**What you will do**.
Each line below from the one containing "Phe25Trp among the" through the one containing "Leu52Tyr near the" is to be given again exactly, and no line outside that span.

**Task data**.
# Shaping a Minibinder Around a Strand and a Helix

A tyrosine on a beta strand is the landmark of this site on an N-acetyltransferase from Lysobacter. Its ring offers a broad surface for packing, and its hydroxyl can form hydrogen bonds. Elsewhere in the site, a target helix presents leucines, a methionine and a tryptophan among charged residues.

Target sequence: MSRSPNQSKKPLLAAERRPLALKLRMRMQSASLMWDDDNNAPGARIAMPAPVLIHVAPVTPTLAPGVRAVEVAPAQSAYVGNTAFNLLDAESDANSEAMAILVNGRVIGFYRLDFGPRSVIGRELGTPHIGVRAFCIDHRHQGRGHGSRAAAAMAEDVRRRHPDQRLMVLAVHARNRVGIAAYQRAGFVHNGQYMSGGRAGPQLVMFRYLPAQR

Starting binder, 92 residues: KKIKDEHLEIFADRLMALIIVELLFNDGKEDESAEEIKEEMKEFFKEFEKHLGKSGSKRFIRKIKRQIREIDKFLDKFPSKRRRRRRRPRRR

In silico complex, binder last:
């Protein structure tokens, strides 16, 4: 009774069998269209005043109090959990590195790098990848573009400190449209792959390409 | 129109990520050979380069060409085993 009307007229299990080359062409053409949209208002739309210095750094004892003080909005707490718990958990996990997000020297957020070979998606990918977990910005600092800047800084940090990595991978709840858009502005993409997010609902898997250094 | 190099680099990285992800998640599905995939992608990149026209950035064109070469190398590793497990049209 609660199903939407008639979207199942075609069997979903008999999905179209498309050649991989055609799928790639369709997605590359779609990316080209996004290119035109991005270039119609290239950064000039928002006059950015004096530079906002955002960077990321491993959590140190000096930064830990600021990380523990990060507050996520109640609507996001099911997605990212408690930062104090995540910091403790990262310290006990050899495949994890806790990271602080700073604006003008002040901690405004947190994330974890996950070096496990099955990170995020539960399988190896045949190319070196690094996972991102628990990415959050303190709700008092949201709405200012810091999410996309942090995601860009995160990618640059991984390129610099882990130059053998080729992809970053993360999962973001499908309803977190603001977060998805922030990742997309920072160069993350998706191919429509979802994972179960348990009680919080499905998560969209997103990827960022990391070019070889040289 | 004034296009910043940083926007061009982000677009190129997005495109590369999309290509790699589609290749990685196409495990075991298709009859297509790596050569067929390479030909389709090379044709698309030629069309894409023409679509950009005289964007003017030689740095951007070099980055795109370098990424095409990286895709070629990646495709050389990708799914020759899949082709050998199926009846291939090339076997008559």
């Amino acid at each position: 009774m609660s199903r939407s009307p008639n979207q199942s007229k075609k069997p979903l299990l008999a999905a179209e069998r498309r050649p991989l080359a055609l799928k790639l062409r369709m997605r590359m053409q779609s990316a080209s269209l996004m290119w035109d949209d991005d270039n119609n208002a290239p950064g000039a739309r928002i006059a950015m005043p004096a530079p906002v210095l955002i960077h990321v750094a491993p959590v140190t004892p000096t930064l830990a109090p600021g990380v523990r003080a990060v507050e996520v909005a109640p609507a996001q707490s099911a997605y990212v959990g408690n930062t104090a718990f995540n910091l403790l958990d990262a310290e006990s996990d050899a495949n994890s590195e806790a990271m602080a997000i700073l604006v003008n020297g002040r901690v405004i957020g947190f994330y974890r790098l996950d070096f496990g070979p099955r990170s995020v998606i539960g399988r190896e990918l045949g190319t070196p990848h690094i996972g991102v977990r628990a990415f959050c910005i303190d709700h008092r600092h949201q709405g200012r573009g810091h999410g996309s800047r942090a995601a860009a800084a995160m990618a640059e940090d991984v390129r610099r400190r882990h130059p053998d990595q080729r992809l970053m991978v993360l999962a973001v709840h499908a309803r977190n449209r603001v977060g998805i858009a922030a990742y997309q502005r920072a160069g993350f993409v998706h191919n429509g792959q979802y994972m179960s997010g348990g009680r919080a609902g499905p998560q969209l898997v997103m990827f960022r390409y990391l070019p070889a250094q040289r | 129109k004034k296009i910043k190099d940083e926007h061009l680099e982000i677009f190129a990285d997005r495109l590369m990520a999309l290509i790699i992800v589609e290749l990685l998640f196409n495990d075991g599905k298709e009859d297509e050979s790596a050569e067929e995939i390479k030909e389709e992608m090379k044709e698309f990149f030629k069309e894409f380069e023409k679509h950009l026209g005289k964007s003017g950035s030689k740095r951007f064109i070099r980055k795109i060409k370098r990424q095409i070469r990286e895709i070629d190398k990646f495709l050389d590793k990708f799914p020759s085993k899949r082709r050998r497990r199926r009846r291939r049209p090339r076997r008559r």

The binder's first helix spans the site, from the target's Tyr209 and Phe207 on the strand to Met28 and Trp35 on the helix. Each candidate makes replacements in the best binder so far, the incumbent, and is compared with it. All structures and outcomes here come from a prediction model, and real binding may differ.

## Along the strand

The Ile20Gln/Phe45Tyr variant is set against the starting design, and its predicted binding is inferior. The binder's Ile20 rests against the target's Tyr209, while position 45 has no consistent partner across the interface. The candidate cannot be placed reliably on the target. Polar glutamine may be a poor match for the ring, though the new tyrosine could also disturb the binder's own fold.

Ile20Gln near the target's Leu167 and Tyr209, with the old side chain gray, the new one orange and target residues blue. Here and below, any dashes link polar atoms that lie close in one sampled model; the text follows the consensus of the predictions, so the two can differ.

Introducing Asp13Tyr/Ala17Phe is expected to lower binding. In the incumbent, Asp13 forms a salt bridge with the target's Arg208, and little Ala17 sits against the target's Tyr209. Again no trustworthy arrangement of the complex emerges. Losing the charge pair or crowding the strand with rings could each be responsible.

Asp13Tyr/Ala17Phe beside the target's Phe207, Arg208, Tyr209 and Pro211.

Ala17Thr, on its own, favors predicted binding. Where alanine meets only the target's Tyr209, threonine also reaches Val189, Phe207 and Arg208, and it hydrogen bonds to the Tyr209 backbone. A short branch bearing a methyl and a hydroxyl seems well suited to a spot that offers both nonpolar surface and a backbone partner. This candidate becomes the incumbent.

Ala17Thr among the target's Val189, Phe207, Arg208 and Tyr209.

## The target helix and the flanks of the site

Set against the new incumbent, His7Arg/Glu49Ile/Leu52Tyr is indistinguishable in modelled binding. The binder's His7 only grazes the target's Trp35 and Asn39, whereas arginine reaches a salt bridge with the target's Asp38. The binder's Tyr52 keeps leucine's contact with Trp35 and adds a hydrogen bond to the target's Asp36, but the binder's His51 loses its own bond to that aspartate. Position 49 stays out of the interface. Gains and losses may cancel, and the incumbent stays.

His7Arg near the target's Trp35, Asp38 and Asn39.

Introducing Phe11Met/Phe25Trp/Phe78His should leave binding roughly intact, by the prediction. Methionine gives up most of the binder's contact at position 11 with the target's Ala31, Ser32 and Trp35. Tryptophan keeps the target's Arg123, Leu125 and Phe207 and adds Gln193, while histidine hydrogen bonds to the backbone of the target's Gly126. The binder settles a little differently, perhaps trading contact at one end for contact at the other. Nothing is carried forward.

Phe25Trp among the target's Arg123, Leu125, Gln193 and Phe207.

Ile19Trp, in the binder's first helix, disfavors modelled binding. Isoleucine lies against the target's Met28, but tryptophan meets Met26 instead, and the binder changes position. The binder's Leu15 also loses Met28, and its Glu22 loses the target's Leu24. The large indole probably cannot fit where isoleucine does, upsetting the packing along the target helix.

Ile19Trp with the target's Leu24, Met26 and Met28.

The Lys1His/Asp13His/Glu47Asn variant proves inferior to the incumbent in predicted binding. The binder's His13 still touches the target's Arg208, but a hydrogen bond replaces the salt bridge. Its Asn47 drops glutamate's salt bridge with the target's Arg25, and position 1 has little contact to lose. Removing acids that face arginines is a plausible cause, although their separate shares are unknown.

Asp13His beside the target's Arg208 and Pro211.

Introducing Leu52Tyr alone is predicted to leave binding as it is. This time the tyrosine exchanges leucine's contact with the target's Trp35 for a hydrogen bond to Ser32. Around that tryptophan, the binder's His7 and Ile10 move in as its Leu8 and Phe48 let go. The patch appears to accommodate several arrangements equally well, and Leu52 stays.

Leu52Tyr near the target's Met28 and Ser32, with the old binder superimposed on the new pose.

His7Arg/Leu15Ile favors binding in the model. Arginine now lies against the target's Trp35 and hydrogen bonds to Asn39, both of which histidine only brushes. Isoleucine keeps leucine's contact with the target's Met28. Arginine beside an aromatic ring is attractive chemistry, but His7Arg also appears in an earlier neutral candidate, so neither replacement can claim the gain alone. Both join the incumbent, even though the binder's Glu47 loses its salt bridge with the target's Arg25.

**Answer to the exercise**.
Phe25Trp among the target's Arg123, Leu125, Gln193 and Phe207.

Ile19Trp, in the binder's first helix, disfavors modelled binding. Isoleucine lies against the target's Met28, but tryptophan meets Met26 instead, and the binder changes position. The binder's Leu15 also loses Met28, and its Glu22 loses the target's Leu24. The large indole probably cannot fit where isoleucine does, upsetting the packing along the target helix.

Ile19Trp with the target's Leu24, Met26 and Met28.

The Lys1His/Asp13His/Glu47Asn variant proves inferior to the incumbent in predicted binding. The binder's His13 still touches the target's Arg208, but a hydrogen bond replaces the salt bridge. Its Asn47 drops glutamate's salt bridge with the target's Arg25, and position 1 has little contact to lose. Removing acids that face arginines is a plausible cause, although their separate shares are unknown.

Asp13His beside the target's Arg208 and Pro211.

Introducing Leu52Tyr alone is predicted to leave binding as it is. This time the tyrosine exchanges leucine's contact with the target's Trp35 for a hydrogen bond to Ser32. Around that tryptophan, the binder's His7 and Ile10 move in as its Leu8 and Phe48 let go. The patch appears to accommodate several arrangements equally well, and Leu52 stays.

Leu52Tyr near the target's Met28 and Ser32, with the old binder superimposed on the new pose.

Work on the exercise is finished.